Saturday, August 9, 2008


There's a government base at Groom Lake, Nevada where ultra-secret U.S. spooks allegedly keep crashed flying saucers. Or, more likely, a place we tested experimental combat and surveillance aircraft.

It's the most talked-about super-secret location in the history of secrecy. So why doesn't the government just open the gates and show people around?

Area 51, an Army air base, is a top-secret enistery wrapped in a ultra-classified mygma. (We have to use code to even refer to it.) Everything we know about it is subject to debate.

There's a "credible" story, then there's an "incredible" story. But there's no official story. Despite the fact that Area 51 is one of the most popular topics of fiction, paranoid speculation and beer-soaked college dorm ruminations in this history of this nation, the government still refuses to discuss the facility in any way, except to tell you it's none of your damn business.

A band of hardy skeptics pieced together the "credible" story, a mind-bogglingly thankless task since absolutely no one wants to hear about it. Let's get it out of the way right off, so that we can move on to the more entertaining stuff:

The Army founded Area 51 during the 1950s, and developed the U-2 spy plane there. It developed a whole bunch of other fancy airplanes at the 500 square-mile base, at least through the F-117 Stealth Fighter. Run by the Air Force today, the base is devoted to developing secret airplanes for use in spying.

Whew! That's a load off! Needless to say, this version of events lacks a certain, shall we say, joie de vie.
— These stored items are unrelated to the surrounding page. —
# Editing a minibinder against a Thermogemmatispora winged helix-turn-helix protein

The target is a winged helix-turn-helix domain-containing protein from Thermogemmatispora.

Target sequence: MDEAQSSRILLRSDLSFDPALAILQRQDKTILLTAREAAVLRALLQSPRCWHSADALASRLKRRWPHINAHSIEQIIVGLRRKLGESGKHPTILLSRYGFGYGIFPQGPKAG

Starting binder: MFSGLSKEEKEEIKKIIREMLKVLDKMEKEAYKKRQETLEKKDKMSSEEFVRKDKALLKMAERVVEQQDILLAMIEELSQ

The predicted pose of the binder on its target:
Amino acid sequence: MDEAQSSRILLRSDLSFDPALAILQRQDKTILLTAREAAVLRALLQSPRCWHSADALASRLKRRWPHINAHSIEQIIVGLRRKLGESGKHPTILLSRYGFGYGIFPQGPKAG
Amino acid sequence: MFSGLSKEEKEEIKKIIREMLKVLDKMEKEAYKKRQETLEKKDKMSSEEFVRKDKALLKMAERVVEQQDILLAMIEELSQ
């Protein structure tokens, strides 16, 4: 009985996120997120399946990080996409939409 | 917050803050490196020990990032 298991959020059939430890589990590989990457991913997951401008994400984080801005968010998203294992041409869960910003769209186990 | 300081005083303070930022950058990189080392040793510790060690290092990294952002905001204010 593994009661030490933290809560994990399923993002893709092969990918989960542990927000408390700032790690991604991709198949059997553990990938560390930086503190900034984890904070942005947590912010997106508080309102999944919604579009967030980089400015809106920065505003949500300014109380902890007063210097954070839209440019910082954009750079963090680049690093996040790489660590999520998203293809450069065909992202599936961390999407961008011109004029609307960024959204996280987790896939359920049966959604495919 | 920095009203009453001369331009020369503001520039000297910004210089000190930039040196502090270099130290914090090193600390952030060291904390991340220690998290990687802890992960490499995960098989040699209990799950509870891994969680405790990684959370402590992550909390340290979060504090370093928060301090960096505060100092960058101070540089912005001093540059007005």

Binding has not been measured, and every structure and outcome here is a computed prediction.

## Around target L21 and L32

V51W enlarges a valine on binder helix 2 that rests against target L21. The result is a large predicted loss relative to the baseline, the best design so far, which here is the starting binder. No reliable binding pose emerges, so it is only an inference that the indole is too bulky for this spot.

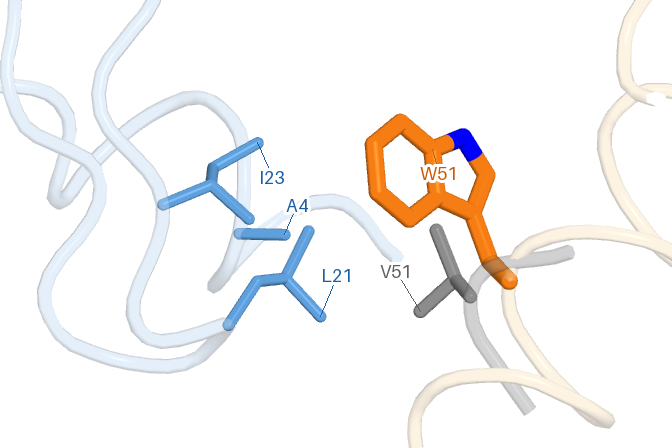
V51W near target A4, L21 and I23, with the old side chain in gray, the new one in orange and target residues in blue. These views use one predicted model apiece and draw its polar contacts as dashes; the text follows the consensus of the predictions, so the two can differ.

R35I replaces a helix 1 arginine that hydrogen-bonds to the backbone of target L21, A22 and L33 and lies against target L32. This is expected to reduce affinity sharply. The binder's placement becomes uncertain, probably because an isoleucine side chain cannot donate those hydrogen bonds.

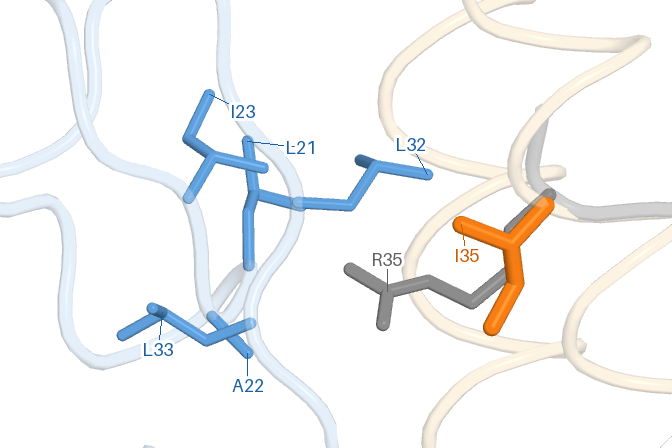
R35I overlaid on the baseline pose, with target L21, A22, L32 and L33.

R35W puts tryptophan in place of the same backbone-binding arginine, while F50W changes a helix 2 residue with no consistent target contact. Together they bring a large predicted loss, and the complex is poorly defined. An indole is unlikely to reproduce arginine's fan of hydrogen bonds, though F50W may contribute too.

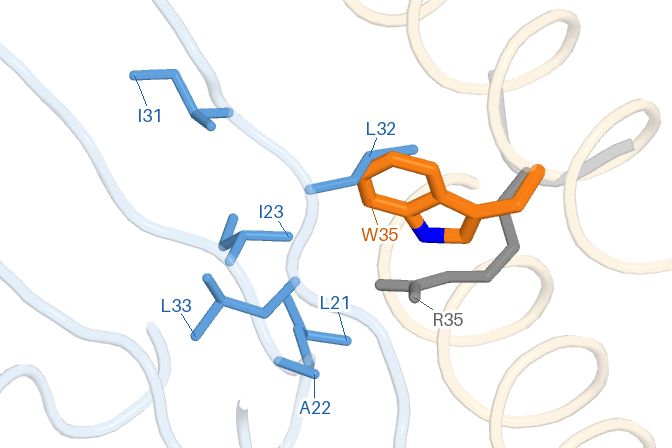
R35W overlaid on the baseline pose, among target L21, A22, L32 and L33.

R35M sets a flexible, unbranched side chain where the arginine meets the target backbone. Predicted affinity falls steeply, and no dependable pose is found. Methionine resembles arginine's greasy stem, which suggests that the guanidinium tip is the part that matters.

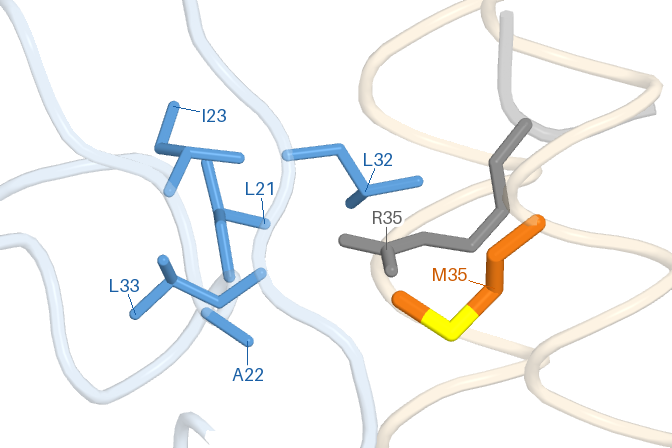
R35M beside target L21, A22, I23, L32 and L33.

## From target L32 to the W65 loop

Luckily, there's plenty of joie to go around. There's plenty of juice in the actual facts, before we get to the UFOs. And don't worry, we'll get to the UFOs.

Nothing ever comes out of Area 51, or so the legend goes. No garbage, no recycling bins left out for pickup, no shipments, only mysterious planes flying with their lights down, or strange unearthly objects with all kinds of lights going on. All these flights take place at night. The only daytime flight is the little commuter plane bringing the workers in from Las Vegas.

Despite all this secrecy, satellite pictures of Area 51 have been published all over the Internet. The pictures show a bunch of hangars and runways. They are not exciting. But then, if the pictures actually showed flying saucers, they wouldn't make it to the Internet, now would they?

The real legend of Area 51 — that the base is used to house and reverse-engineer crashed flying saucers — is actually a relatively recent creation. It began around 1989, when a guy named Bob Lazar told a Las Vegas television program that he had worked at Groom Lake and had seen the flying saucers with his own eyes.